In November 2023, we reported on questionable claims made by marketing firm Cox Media Group (CMG) Local Solutions. The company advertised a service called Active Listening on a website, saying, “It’s true. Your devices are listening to you” and claiming it could use “voice data” to help advertisers target ads to specific people.
Naturally, panic ensued. For example, 404 Media, which initially viewed the website, wrote that the idea of smartphones listening to people sell products “may finally be a reality.”

Screenshot taken from a webpage in 2023 that has been removed by CMG.
Screenshot taken from a webpage in 2023 that has been removed by CMG.

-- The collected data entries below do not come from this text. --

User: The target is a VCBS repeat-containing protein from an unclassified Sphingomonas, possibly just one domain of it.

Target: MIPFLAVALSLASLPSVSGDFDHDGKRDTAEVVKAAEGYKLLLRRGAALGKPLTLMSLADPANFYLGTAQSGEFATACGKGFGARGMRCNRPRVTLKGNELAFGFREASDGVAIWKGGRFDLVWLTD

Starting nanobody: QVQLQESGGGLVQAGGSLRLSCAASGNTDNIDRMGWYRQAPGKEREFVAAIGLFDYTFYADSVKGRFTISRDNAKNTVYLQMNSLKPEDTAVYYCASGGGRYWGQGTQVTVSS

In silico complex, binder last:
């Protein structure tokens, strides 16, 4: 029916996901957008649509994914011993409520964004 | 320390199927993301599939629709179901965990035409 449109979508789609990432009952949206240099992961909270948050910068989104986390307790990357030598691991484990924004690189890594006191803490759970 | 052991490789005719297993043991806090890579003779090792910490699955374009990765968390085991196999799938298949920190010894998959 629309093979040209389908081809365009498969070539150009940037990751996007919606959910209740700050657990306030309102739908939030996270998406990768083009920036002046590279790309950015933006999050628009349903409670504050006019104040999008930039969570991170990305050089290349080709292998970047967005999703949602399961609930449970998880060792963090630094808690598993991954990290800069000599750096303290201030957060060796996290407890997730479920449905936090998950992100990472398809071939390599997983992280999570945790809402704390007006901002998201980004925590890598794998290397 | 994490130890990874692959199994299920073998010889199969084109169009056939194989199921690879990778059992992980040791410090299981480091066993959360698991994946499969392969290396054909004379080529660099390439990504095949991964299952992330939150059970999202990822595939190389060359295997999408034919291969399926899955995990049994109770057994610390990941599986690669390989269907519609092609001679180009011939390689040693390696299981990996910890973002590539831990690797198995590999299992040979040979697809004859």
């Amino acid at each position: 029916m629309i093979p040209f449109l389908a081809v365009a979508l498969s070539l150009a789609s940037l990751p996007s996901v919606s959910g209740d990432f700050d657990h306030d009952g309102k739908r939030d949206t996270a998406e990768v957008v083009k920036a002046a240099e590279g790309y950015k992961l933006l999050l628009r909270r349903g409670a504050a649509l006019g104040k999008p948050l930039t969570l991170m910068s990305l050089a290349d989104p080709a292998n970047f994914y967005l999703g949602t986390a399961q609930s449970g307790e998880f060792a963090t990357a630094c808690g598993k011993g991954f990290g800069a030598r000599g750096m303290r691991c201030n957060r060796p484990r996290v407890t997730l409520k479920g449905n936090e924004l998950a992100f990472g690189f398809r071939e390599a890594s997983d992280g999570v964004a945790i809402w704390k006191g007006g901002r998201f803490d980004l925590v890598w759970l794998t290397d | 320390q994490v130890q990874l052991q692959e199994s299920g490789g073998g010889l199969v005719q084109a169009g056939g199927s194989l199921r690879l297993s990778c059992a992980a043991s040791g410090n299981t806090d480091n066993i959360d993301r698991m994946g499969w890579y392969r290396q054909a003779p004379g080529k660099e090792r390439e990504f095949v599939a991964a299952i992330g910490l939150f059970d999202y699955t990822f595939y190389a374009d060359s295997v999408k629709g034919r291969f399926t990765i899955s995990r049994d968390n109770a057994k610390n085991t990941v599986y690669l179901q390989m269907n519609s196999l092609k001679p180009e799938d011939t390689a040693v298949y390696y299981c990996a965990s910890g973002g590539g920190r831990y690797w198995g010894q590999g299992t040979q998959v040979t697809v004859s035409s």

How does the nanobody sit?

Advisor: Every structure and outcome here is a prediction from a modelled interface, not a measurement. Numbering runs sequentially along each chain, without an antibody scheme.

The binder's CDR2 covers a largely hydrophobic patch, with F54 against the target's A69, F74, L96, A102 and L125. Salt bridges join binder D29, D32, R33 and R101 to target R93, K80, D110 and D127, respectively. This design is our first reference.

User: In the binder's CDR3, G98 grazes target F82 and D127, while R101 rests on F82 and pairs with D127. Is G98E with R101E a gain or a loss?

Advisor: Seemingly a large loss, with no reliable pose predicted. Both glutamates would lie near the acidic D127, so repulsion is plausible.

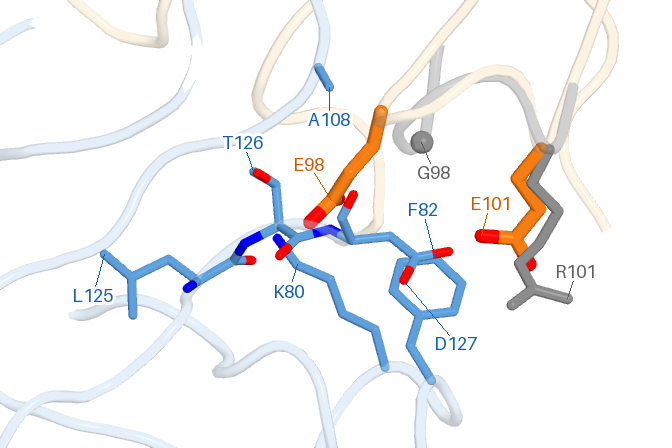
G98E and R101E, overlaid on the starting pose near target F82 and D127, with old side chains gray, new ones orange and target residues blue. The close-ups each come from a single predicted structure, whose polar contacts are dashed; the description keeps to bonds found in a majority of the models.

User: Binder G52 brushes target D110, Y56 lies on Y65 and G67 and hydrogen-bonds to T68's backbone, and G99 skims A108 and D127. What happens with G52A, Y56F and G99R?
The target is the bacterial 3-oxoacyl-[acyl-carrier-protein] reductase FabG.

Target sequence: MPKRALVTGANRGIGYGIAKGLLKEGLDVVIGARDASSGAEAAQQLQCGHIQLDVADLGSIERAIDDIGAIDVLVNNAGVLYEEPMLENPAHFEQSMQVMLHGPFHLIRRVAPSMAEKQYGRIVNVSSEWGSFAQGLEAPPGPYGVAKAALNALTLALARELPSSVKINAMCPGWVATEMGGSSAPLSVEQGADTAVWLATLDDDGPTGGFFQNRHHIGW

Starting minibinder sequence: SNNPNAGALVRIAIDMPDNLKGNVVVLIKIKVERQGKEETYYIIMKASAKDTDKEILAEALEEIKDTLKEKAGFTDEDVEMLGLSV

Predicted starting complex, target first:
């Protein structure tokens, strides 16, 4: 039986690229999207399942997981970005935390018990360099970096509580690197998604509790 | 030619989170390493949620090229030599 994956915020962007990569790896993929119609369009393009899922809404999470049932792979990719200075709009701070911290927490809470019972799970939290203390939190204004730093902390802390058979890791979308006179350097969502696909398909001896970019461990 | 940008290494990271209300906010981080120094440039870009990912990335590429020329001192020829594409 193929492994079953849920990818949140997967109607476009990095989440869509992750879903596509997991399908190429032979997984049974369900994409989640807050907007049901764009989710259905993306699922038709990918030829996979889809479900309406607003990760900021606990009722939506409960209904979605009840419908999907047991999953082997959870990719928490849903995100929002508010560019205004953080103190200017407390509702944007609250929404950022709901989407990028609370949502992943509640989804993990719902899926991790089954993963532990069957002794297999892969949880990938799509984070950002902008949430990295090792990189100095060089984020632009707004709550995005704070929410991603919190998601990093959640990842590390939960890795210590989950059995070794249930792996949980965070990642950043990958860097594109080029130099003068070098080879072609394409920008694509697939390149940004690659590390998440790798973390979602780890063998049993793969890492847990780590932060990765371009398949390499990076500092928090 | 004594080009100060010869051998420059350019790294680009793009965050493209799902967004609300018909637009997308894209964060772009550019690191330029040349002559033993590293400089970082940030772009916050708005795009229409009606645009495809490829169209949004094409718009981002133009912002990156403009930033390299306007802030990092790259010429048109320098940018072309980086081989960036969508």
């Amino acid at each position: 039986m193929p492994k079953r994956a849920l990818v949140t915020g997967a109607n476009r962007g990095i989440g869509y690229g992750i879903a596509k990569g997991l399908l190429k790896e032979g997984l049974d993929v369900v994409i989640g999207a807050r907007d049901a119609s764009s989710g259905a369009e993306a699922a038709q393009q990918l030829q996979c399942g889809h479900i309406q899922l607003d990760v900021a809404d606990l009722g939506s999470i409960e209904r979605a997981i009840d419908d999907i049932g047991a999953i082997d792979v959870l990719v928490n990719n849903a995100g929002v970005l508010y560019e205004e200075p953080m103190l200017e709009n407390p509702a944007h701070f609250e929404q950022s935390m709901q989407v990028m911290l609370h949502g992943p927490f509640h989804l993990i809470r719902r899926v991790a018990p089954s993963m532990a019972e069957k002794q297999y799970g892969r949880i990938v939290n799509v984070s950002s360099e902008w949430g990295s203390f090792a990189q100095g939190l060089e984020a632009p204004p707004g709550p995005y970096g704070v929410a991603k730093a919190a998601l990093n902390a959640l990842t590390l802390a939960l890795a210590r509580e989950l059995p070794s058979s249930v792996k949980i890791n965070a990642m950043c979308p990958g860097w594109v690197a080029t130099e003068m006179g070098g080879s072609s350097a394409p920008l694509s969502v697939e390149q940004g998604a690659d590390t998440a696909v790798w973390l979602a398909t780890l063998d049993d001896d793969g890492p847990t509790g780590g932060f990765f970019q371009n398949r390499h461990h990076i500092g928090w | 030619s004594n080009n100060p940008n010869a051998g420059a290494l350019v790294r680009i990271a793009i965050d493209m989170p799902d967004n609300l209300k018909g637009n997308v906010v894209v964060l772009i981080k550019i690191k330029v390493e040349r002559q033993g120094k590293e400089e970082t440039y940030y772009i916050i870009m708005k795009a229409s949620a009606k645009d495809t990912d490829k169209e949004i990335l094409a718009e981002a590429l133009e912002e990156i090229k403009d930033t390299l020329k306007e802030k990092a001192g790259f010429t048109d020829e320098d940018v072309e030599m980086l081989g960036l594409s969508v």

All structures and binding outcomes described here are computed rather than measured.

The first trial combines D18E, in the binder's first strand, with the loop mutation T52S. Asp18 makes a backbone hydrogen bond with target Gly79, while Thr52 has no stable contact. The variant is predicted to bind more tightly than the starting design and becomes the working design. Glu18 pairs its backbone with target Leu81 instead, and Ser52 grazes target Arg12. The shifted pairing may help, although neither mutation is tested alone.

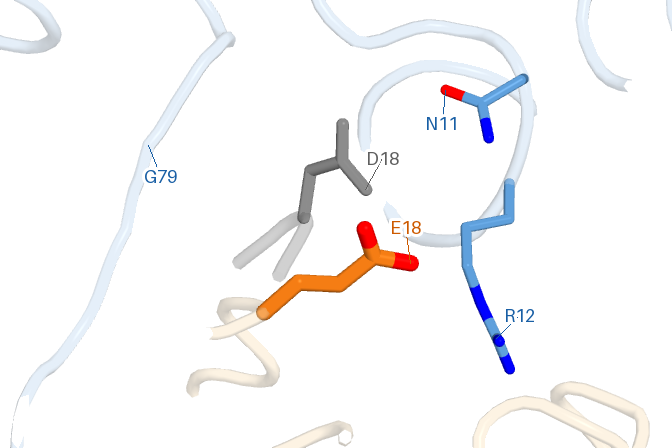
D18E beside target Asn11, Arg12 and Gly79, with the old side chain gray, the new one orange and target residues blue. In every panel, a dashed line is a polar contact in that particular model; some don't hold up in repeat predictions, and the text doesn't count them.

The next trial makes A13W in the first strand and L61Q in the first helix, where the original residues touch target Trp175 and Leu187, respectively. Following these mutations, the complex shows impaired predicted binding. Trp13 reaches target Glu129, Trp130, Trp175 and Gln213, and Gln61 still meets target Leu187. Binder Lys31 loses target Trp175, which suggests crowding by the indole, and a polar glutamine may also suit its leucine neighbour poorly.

Credit: Ars Technica via CMG Local Solutions
According to a since-deleted CMG blog post from November 2023 (still viewable via the Internet Archive’s Wayback Machine), the idea of a marketing firm using AI to “detect relevant interactions through smartphones, smart TVs and other devices” in real time has raised concerns.
But it was also clear that CMG’s claims were unlikely to be true. The company never explained how it could remotely extract enough computing and networking power from users’ devices to secretly capture and send voice recordings in “real time” or gain more intimate access to people’s homes than law enforcement could without a warrant.
This week, the Federal Trade Commission (FTC) announced that CMG would pay $880,000 to settle the FTC’s allegations that CMG had “falsely” claimed that it would “offer an AI-powered service that could target localized advertisements based on interactions taken from consumers’ smart devices and whether consumers opted into such targeting.”
The money will be given to affected customers, the FTC said.
The FTC’s announcement reads:
according to [FTC-filed] According to the complaints, in fact, the service did not listen to consumers’ conversations or use voice data at all – nor did the service place ads precisely where customers wanted them. Instead, the service provided by the companies consisted of the resale of significantly marked-up email lists obtained from other data brokers.
After working with CMG, two marketing companies, Wisconsin-based 1010 Digital Works LLC and New Hampshire-based MindSift LLC, will each be paid $25,000.
In its since-deleted blog from 2023, CMG claimed that Active Listening relied on an unnamed CMG partner who had “increased ability to access microphone data on the device”. But when we first covered Active Listening, a company spokesperson admitted to Ars that CMG “does not listen to any conversations or have access to anything beyond the aggregated, anonymized, and fully encrypted data sets of third parties that may be used for ad placement.”